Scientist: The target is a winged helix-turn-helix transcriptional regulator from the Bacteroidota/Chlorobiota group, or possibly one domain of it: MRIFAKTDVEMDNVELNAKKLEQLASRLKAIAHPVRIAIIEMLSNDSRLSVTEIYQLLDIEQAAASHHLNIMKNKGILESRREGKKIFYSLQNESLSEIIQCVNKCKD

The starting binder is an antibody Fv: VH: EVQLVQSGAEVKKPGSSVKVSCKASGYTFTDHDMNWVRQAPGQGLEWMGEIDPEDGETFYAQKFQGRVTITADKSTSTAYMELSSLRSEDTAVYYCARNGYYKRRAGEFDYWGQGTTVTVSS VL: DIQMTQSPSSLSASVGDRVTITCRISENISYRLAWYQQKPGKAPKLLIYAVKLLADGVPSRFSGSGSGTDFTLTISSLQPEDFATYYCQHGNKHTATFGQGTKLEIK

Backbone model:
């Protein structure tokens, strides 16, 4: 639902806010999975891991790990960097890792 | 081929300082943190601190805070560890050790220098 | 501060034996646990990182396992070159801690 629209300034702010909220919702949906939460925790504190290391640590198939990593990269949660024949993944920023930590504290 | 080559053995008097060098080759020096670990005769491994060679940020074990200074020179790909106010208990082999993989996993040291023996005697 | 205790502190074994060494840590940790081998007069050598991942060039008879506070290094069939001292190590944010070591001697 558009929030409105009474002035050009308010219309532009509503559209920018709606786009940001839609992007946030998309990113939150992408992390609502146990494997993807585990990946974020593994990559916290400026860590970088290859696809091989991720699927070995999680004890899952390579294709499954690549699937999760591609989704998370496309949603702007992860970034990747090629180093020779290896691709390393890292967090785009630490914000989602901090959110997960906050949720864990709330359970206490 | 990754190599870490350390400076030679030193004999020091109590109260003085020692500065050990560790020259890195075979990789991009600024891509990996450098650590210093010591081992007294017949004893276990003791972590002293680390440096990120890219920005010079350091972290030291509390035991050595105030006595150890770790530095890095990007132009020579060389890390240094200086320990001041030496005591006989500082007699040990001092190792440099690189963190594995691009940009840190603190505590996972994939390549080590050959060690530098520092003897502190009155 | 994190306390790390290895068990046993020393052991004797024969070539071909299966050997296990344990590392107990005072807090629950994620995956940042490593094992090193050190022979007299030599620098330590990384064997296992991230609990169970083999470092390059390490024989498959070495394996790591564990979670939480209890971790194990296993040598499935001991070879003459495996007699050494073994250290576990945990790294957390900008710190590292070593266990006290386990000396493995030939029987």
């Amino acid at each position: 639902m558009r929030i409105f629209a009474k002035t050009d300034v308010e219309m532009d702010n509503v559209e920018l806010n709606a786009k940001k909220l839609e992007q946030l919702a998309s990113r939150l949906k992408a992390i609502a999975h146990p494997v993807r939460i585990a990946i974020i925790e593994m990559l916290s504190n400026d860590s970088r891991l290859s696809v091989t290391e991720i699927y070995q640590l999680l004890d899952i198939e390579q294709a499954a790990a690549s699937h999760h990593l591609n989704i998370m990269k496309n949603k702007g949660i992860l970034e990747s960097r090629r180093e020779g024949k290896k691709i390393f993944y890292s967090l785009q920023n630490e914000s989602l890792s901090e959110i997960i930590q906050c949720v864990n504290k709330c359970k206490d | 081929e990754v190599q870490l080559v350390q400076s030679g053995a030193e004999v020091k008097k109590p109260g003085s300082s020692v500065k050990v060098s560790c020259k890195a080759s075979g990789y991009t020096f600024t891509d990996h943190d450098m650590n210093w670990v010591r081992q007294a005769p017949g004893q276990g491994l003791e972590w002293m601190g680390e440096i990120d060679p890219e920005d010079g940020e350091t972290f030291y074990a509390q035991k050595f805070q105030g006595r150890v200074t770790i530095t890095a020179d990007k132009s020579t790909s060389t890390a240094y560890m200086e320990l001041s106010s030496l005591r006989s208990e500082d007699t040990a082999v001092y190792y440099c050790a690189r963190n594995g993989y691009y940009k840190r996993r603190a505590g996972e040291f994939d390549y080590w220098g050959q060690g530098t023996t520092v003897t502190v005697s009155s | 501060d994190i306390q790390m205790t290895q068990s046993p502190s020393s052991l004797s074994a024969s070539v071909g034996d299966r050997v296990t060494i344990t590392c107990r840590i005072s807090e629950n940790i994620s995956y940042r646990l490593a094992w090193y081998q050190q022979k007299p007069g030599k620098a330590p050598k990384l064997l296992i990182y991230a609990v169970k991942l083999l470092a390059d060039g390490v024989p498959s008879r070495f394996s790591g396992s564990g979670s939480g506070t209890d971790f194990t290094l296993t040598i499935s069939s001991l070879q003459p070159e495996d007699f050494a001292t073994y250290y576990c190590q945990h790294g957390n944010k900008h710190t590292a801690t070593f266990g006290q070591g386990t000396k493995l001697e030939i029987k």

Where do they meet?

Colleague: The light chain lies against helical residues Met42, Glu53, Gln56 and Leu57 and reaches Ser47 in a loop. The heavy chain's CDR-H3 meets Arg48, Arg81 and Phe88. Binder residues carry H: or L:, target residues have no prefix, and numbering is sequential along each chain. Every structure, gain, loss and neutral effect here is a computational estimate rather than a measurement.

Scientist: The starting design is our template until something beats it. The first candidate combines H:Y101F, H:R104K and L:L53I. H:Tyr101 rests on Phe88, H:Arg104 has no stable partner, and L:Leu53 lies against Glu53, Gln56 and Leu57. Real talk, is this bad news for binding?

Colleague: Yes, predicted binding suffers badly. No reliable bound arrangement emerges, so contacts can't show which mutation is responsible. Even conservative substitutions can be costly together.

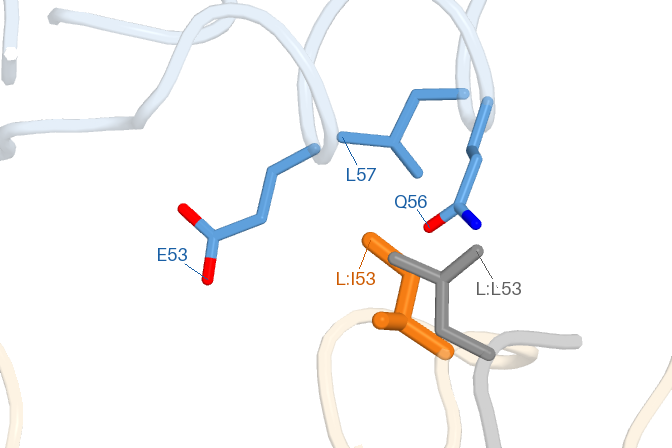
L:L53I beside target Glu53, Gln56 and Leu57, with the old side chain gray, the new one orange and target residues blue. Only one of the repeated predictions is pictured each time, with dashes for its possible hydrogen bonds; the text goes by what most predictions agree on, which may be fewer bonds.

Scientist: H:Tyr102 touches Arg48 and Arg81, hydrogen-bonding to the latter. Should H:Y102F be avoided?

▸ **REQUIRED WORK**: The records above must be returned exactly, with each picture omitted.

▸ **REPLY**:
Scientist: The target is a winged helix-turn-helix transcriptional regulator from the Bacteroidota/Chlorobiota group, or possibly one domain of it: MRIFAKTDVEMDNVELNAKKLEQLASRLKAIAHPVRIAIIEMLSNDSRLSVTEIYQLLDIEQAAASHHLNIMKNKGILESRREGKKIFYSLQNESLSEIIQCVNKCKD

The starting binder is an antibody Fv: VH: EVQLVQSGAEVKKPGSSVKVSCKASGYTFTDHDMNWVRQAPGQGLEWMGEIDPEDGETFYAQKFQGRVTITADKSTSTAYMELSSLRSEDTAVYYCARNGYYKRRAGEFDYWGQGTTVTVSS VL: DIQMTQSPSSLSASVGDRVTITCRISENISYRLAWYQQKPGKAPKLLIYAVKLLADGVPSRFSGSGSGTDFTLTISSLQPEDFATYYCQHGNKHTATFGQGTKLEIK

Backbone model:
């Protein structure tokens, strides 16, 4: 639902806010999975891991790990960097890792 | 081929300082943190601190805070560890050790220098 | 501060034996646990990182396992070159801690 629209300034702010909220919702949906939460925790504190290391640590198939990593990269949660024949993944920023930590504290 | 080559053995008097060098080759020096670990005769491994060679940020074990200074020179790909106010208990082999993989996993040291023996005697 | 205790502190074994060494840590940790081998007069050598991942060039008879506070290094069939001292190590944010070591001697 558009929030409105009474002035050009308010219309532009509503559209920018709606786009940001839609992007946030998309990113939150992408992390609502146990494997993807585990990946974020593994990559916290400026860590970088290859696809091989991720699927070995999680004890899952390579294709499954690549699937999760591609989704998370496309949603702007992860970034990747090629180093020779290896691709390393890292967090785009630490914000989602901090959110997960906050949720864990709330359970206490 | 990754190599870490350390400076030679030193004999020091109590109260003085020692500065050990560790020259890195075979990789991009600024891509990996450098650590210093010591081992007294017949004893276990003791972590002293680390440096990120890219920005010079350091972290030291509390035991050595105030006595150890770790530095890095990007132009020579060389890390240094200086320990001041030496005591006989500082007699040990001092190792440099690189963190594995691009940009840190603190505590996972994939390549080590050959060690530098520092003897502190009155 | 994190306390790390290895068990046993020393052991004797024969070539071909299966050997296990344990590392107990005072807090629950994620995956940042490593094992090193050190022979007299030599620098330590990384064997296992991230609990169970083999470092390059390490024989498959070495394996790591564990979670939480209890971790194990296993040598499935001991070879003459495996007699050494073994250290576990945990790294957390900008710190590292070593266990006290386990000396493995030939029987």
């Amino acid at each position: 639902m558009r929030i409105f629209a009474k002035t050009d300034v308010e219309m532009d702010n509503v559209e920018l806010n709606a786009k940001k909220l839609e992007q946030l919702a998309s990113r939150l949906k992408a992390i609502a999975h146990p494997v993807r939460i585990a990946i974020i925790e593994m990559l916290s504190n400026d860590s970088r891991l290859s696809v091989t290391e991720i699927y070995q640590l999680l004890d899952i198939e390579q294709a499954a790990a690549s699937h999760h990593l591609n989704i998370m990269k496309n949603k702007g949660i992860l970034e990747s960097r090629r180093e020779g024949k290896k691709i390393f993944y890292s967090l785009q920023n630490e914000s989602l890792s901090e959110i997960i930590q906050c949720v864990n504290k709330c359970k206490d | 081929e990754v190599q870490l080559v350390q400076s030679g053995a030193e004999v020091k008097k109590p109260g003085s300082s020692v500065k050990v060098s560790c020259k890195a080759s075979g990789y991009t020096f600024t891509d990996h943190d450098m650590n210093w670990v010591r081992q007294a005769p017949g004893q276990g491994l003791e972590w002293m601190g680390e440096i990120d060679p890219e920005d010079g940020e350091t972290f030291y074990a509390q035991k050595f805070q105030g006595r150890v200074t770790i530095t890095a020179d990007k132009s020579t790909s060389t890390a240094y560890m200086e320990l001041s106010s030496l005591r006989s208990e500082d007699t040990a082999v001092y190792y440099c050790a690189r963190n594995g993989y691009y940009k840190r996993r603190a505590g996972e040291f994939d390549y080590w220098g050959q060690g530098t023996t520092v003897t502190v005697s009155s | 501060d994190i306390q790390m205790t290895q068990s046993p502190s020393s052991l004797s074994a024969s070539v071909g034996d299966r050997v296990t060494i344990t590392c107990r840590i005072s807090e629950n940790i994620s995956y940042r646990l490593a094992w090193y081998q050190q022979k007299p007069g030599k620098a330590p050598k990384l064997l296992i990182y991230a609990v169970k991942l083999l470092a390059d060039g390490v024989p498959s008879r070495f394996s790591g396992s564990g979670s939480g506070t209890d971790f194990t290094l296993t040598i499935s069939s001991l070879q003459p070159e495996d007699f050494a001292t073994y250290y576990c190590q945990h790294g957390n944010k900008h710190t590292a801690t070593f266990g006290q070591g386990t000396k493995l001697e030939i029987k």

Where do they meet?

Colleague: The light chain lies against helical residues Met42, Glu53, Gln56 and Leu57 and reaches Ser47 in a loop. The heavy chain's CDR-H3 meets Arg48, Arg81 and Phe88. Binder residues carry H: or L:, target residues have no prefix, and numbering is sequential along each chain. Every structure, gain, loss and neutral effect here is a computational estimate rather than a measurement.

Scientist: The starting design is our template until something beats it. The first candidate combines H:Y101F, H:R104K and L:L53I. H:Tyr101 rests on Phe88, H:Arg104 has no stable partner, and L:Leu53 lies against Glu53, Gln56 and Leu57. Real talk, is this bad news for binding?

Colleague: Yes, predicted binding suffers badly. No reliable bound arrangement emerges, so contacts can't show which mutation is responsible. Even conservative substitutions can be costly together.

L:L53I beside target Glu53, Gln56 and Leu57, with the old side chain gray, the new one orange and target residues blue. Only one of the repeated predictions is pictured each time, with dashes for its possible hydrogen bonds; the text goes by what most predictions agree on, which may be fewer bonds.

Scientist: H:Tyr102 touches Arg48 and Arg81, hydrogen-bonding to the latter. Should H:Y102F be avoided?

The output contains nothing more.